Researchers led by Dr. Mark Sullivan of the University of Washington, Seattle, tracked outcomes for nearly 3,000 people who had type 2 diabetes and were at high risk for heart disease. The patients’ thinking and memory (or “cognitive”) abilities and levels of depression were assessed at the start of the study and the participants were followed for 40 months.
Patients with depression showed greater mental declines over the course of the study. The effect of depression on risk of mental decline was not affected by factors such as heart disease; age; treatments to control blood pressure, cholesterol or insulin levels; or intensive versus standard treatments to lower blood sugar, the investigators wrote.
The study was published online Aug. 14 in the journal JAMA Psychiatry.
Although the study found that depression in type 2 diabetes patients was associated with dementia risk, it could not prove a cause-and-effect relationship. Nevertheless, “since dementia is one of the fastest growing and most dreaded complications of diabetes, our findings may be important for public health,” Sullivan and colleagues concluded.
Gordon, who is chief of neurology at Zucker Hillside Hospital in Glen Oaks, N.Y., agreed that the link between depression and mental decline in diabetic patients “remains unclear.”

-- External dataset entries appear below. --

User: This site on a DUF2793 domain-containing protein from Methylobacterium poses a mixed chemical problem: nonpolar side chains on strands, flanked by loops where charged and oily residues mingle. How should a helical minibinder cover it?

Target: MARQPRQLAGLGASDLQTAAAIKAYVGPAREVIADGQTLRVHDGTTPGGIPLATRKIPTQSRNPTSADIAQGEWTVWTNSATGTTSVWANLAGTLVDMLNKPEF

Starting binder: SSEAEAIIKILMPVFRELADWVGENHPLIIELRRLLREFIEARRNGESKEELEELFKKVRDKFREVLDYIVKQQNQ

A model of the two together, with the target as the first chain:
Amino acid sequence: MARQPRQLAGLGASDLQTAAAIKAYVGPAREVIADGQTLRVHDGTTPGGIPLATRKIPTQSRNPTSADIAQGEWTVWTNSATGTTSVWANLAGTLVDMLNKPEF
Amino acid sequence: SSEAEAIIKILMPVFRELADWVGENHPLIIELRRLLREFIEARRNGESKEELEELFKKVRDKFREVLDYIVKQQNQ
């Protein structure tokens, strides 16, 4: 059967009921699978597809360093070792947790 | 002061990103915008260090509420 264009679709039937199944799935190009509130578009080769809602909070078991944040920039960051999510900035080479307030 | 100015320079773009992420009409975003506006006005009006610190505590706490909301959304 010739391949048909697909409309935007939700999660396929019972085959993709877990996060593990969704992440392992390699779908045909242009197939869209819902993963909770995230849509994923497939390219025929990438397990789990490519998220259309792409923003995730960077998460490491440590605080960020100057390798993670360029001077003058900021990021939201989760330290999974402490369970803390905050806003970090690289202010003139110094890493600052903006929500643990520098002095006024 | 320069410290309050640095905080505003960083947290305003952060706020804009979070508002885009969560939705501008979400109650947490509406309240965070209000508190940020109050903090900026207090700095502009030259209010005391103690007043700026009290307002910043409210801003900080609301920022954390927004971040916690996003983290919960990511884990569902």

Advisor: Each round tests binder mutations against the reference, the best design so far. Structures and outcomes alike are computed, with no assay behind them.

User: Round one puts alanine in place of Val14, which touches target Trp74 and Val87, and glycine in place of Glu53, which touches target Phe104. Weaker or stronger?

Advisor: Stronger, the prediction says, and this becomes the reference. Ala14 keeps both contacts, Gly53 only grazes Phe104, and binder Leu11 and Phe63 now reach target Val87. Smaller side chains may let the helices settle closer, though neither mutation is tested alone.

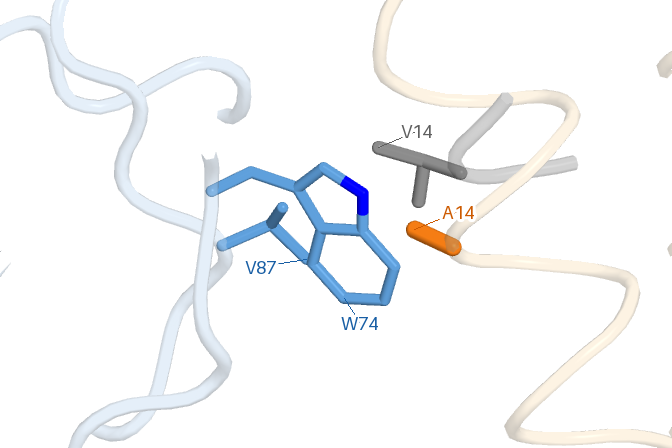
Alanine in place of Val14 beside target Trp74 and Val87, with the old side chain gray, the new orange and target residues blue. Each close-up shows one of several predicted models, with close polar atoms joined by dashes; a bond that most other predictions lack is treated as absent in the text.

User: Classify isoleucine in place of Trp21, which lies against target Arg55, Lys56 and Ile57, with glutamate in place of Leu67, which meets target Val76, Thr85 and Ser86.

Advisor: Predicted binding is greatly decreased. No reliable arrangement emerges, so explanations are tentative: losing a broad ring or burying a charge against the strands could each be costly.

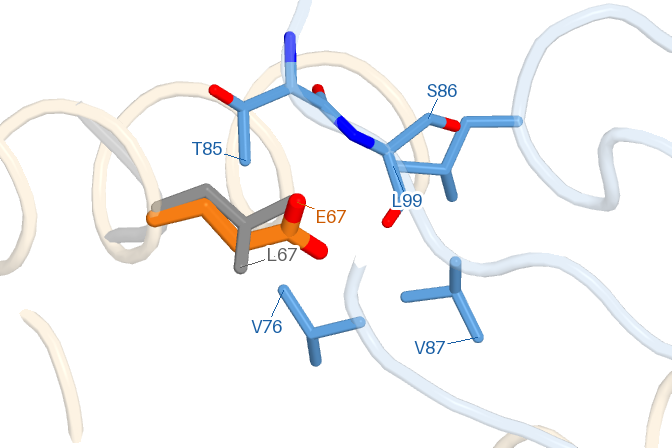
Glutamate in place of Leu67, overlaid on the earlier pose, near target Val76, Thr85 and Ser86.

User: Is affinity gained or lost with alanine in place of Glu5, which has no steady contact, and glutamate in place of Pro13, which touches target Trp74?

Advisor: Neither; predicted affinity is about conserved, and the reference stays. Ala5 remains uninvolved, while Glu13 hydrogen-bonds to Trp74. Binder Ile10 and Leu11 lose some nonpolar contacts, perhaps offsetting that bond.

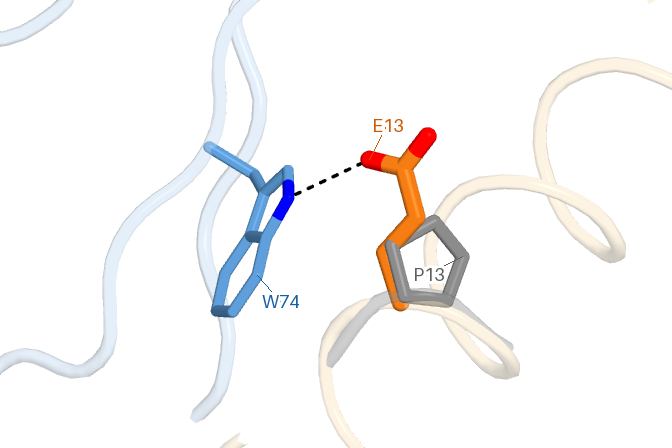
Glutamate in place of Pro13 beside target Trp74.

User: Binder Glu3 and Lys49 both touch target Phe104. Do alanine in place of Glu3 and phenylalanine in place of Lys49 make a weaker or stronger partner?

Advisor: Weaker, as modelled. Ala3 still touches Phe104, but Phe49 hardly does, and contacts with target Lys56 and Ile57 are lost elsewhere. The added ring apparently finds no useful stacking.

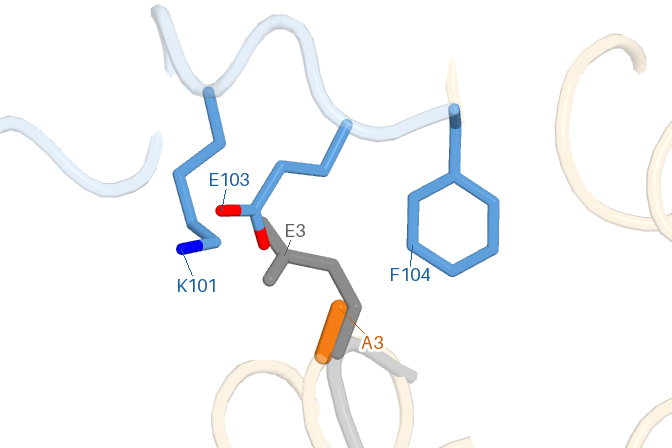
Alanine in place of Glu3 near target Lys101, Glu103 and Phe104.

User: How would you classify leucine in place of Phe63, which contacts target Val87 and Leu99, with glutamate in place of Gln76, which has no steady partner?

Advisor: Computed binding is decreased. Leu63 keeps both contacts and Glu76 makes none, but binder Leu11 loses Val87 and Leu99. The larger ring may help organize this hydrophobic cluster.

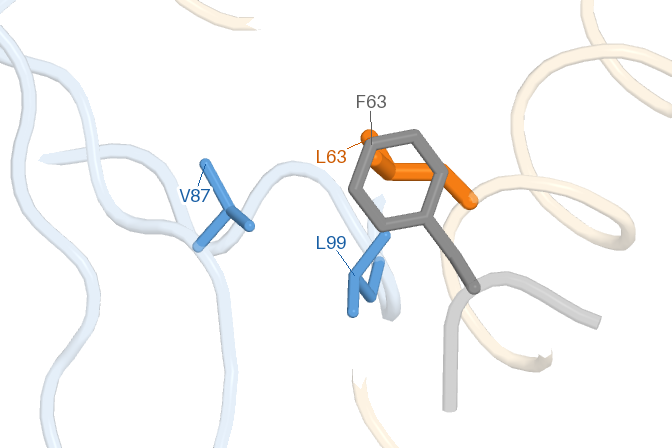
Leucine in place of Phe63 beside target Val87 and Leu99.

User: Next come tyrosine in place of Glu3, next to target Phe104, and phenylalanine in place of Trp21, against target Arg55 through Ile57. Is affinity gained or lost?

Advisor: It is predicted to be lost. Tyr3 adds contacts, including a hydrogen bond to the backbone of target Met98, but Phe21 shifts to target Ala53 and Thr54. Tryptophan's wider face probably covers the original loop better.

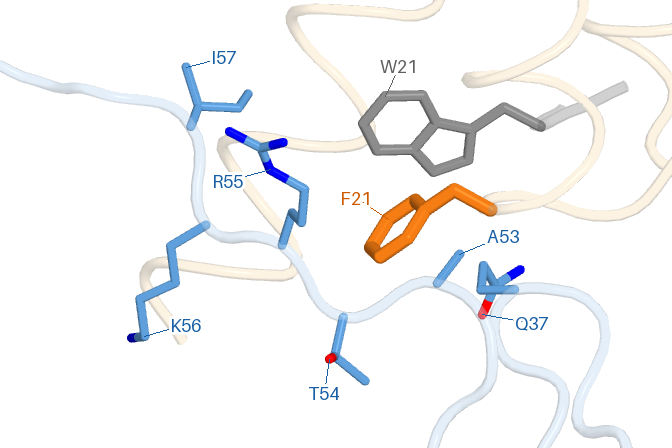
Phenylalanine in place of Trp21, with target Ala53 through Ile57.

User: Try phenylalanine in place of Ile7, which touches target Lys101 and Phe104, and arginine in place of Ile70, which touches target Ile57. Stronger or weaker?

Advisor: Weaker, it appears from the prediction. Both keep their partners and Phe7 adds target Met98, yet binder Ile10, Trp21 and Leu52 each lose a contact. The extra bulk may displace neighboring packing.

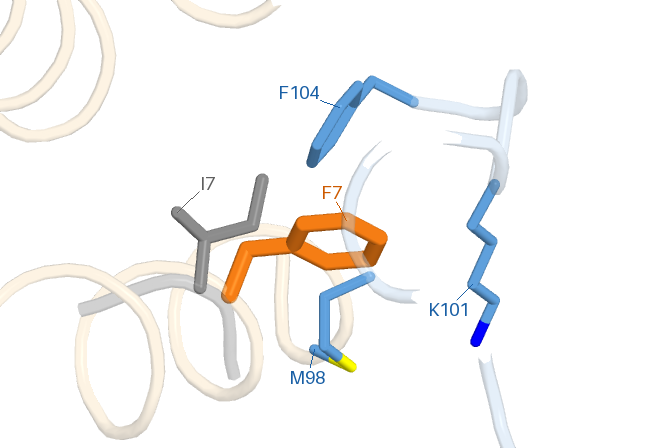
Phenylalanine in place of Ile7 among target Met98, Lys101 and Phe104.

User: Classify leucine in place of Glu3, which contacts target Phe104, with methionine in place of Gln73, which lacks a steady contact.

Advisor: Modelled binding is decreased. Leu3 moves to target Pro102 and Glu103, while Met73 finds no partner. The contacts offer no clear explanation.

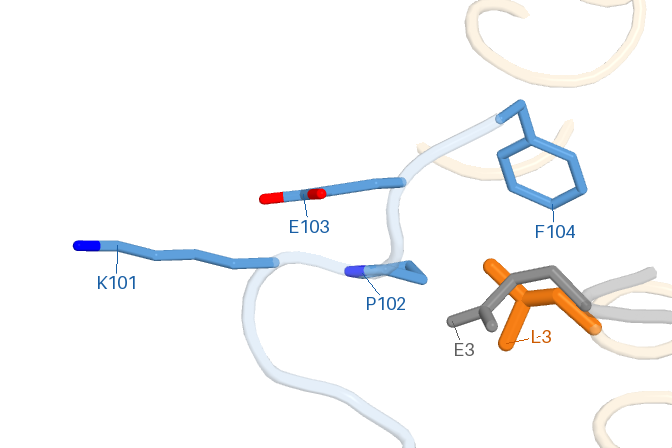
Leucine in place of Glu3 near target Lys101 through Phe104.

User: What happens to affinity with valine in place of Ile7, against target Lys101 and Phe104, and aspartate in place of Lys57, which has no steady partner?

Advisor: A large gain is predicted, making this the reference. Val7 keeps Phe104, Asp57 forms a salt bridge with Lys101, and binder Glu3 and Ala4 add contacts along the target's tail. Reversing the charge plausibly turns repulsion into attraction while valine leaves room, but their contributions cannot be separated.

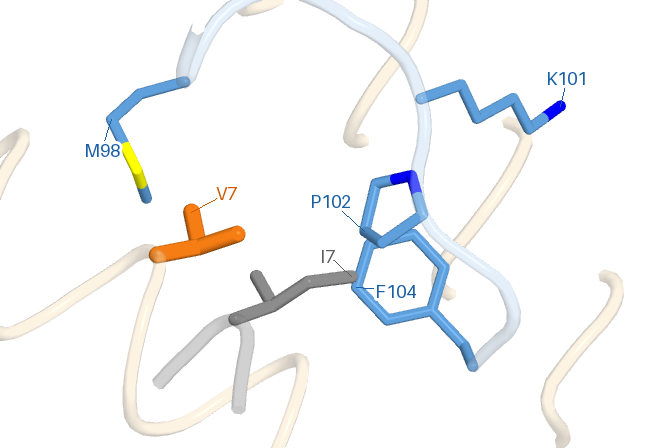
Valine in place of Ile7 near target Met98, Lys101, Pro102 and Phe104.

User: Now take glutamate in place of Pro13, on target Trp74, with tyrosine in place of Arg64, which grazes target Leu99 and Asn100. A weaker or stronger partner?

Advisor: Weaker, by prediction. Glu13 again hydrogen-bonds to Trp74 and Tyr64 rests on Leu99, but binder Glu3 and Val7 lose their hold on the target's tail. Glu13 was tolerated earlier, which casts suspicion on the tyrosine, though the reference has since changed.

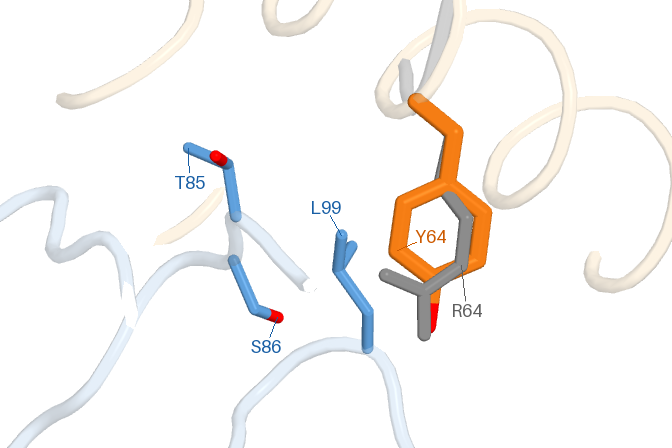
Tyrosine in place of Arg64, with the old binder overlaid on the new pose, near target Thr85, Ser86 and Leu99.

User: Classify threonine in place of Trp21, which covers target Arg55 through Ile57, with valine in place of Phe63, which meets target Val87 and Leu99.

“It is possible that depression is an early manifestation of an underlying disease process that may eventually result in cognitive decline,” he said. “It remains to be seen whether this effect is any different from what would be seen in a nondiabetic population, or whether antidepressant treatment would alter the risk of cognitive decline.”
Another expert said the study has potentially wide implications.
“Previous studies have suggested that one in five older diabetic [patients] may suffer from major depression,” noted Dr. Gisele Wolf-Klein, director of geriatric education at the North Shore-LIJ Health System in New Hyde Park, N.Y. She said that the “striking finding” from Sullivan’s group “will need further study to see if depression treatment can decrease the risk of cognitive decline in patients with diabetes.”
Dr. Gayatri Devi is a neurologist at Lenox Hill Hospital in New York City who specializes in the early diagnosis and treatment of memory disorders related to aging. She said it’s always been difficult to sort out cause-and-effect when it comes to links between depression and mental decline.
“The question often is whether the depression is the result of the patient’s self-awareness that something is cognitively ‘off,’ or whether the depression independently causes cognitive decline,” Devi said.